## Requirement:
In the data below, which lines contain "Step"? List them by copying each one.

Stored entries:
===============
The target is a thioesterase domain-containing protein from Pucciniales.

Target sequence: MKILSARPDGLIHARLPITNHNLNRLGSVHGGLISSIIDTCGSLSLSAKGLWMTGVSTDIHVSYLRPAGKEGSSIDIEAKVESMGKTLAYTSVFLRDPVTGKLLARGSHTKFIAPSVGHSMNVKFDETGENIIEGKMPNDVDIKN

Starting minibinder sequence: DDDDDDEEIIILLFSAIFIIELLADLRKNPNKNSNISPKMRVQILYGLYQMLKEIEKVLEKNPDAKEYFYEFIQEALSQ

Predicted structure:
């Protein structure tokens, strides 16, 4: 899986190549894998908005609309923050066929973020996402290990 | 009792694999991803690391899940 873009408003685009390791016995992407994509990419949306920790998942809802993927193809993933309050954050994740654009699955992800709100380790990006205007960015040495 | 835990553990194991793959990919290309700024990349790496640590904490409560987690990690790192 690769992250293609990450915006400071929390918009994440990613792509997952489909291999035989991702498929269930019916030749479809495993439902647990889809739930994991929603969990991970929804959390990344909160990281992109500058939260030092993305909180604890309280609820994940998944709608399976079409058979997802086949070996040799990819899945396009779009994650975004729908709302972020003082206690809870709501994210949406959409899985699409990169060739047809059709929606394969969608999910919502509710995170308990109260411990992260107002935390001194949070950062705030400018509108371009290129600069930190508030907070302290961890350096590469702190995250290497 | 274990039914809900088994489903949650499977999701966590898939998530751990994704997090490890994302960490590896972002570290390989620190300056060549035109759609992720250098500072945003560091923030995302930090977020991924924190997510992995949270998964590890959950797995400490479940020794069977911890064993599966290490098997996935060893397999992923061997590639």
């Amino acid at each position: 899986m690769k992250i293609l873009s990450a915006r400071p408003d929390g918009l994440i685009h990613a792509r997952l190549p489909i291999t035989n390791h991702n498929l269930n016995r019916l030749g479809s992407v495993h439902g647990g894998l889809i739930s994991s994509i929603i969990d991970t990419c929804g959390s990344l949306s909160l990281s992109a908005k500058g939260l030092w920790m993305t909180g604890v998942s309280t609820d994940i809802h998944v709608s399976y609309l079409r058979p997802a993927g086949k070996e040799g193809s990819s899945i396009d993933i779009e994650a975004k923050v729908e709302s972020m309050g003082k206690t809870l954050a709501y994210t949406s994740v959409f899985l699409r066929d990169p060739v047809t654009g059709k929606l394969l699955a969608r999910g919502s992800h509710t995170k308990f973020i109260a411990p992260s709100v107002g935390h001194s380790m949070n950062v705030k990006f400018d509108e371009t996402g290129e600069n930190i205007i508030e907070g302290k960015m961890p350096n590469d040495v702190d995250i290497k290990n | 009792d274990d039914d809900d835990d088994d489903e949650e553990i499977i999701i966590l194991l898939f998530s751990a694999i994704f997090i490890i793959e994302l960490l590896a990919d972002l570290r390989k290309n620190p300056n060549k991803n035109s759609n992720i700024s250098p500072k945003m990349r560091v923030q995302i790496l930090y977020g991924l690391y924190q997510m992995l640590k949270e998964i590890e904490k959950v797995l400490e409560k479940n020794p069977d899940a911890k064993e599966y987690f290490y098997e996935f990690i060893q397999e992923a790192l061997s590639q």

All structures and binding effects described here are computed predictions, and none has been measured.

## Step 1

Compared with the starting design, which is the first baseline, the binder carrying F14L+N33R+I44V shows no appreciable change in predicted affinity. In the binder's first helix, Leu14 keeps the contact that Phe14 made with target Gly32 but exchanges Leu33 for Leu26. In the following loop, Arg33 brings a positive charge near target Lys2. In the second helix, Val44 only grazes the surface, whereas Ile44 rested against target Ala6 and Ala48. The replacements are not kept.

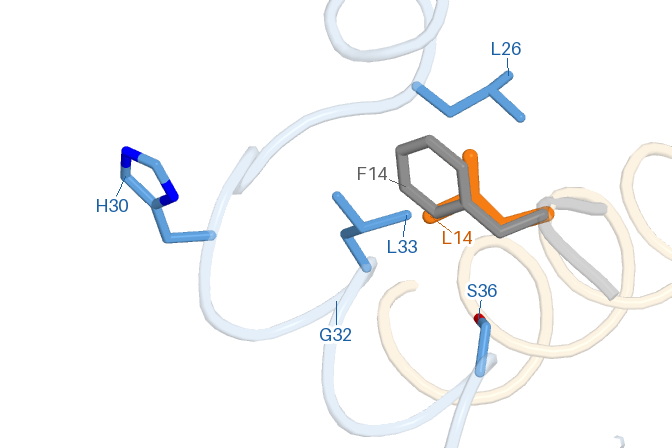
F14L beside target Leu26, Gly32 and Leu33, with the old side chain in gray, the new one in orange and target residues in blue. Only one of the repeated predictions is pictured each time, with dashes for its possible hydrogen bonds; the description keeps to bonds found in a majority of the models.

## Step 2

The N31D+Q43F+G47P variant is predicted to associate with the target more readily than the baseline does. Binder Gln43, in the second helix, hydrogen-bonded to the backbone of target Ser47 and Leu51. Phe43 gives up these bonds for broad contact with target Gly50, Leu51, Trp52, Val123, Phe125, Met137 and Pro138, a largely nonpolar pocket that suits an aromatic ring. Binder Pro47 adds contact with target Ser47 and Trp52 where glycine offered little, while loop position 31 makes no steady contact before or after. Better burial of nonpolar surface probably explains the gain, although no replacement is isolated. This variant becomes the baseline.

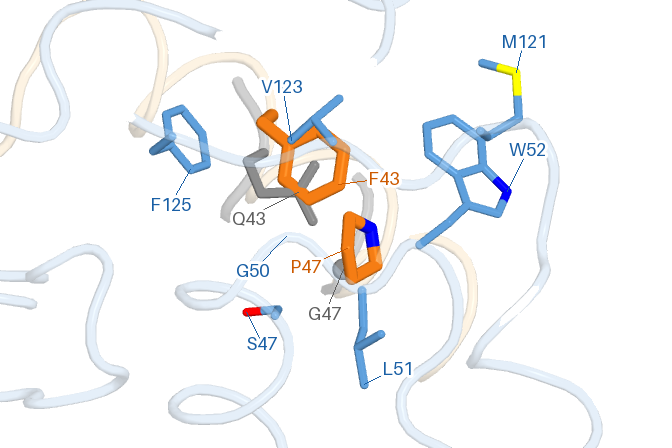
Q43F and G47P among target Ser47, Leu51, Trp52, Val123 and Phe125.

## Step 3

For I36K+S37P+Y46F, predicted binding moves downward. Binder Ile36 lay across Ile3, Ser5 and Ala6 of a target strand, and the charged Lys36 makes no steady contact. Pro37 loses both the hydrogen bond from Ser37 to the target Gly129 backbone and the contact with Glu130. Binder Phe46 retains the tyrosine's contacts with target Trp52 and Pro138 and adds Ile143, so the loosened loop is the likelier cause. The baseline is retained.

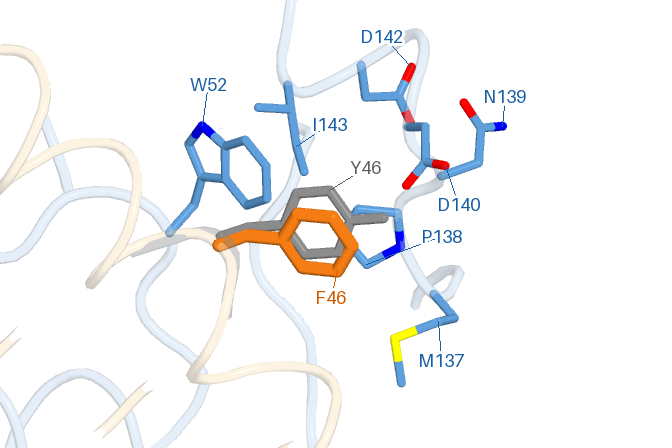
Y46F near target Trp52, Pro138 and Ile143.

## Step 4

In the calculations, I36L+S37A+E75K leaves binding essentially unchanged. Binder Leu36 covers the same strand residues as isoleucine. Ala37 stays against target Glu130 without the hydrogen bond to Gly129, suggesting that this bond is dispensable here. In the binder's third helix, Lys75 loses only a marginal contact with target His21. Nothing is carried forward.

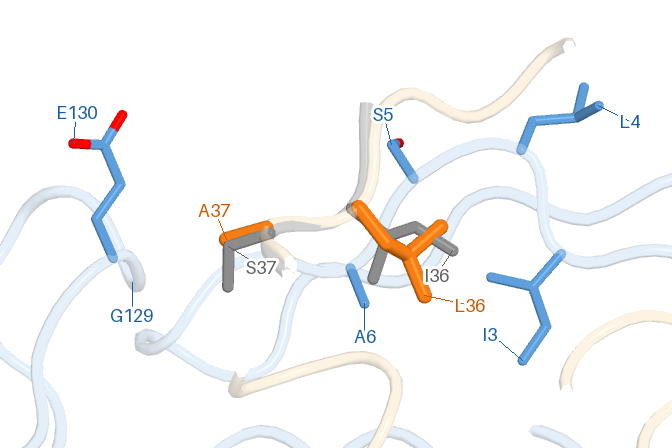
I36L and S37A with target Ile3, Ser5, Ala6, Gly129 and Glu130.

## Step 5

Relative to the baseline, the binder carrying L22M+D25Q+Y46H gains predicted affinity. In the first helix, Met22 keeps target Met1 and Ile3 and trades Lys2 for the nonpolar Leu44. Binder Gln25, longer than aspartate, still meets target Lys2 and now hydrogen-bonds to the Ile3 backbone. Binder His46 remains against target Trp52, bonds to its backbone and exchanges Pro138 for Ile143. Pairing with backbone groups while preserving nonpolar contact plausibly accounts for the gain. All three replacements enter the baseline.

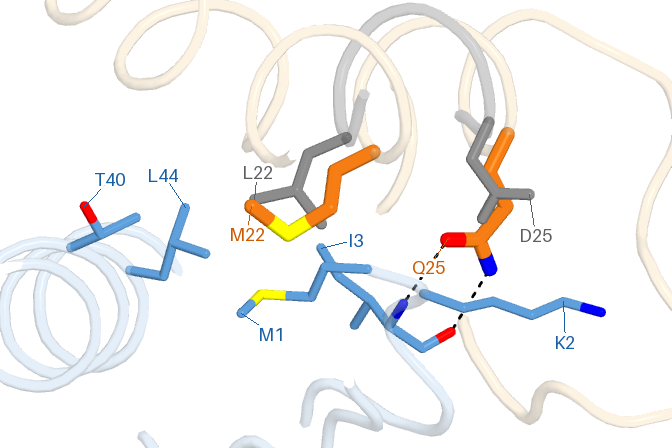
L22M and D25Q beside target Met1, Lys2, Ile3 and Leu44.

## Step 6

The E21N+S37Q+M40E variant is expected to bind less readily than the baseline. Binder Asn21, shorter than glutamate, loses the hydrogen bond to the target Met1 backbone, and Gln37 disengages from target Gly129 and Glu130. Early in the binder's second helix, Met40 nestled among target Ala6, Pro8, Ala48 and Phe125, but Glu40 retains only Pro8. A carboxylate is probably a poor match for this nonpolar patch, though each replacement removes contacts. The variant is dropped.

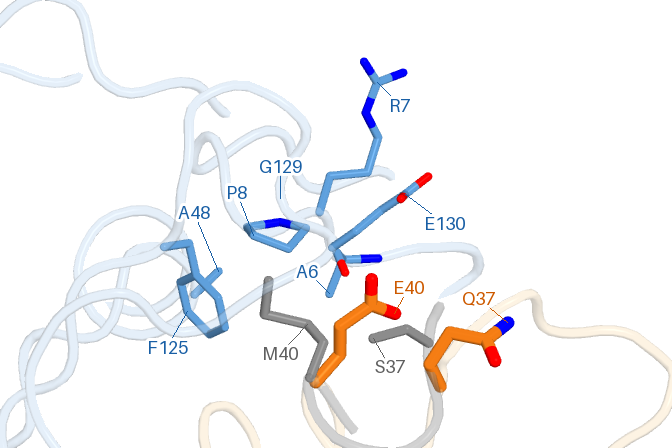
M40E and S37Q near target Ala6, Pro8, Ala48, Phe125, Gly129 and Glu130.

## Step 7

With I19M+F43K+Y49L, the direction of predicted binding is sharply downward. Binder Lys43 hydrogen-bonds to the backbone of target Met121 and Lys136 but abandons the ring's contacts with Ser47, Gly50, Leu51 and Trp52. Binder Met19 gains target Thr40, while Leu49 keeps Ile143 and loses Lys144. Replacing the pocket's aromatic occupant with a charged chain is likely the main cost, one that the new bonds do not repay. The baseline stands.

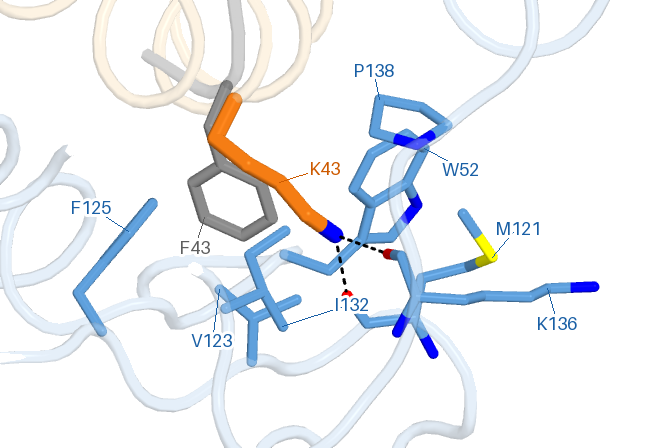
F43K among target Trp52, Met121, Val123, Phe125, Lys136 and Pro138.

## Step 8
===============
## Reply:
## Step 1
## Step 2
## Step 3
## Step 4
## Step 5
## Step 6
## Step 7
## Step 8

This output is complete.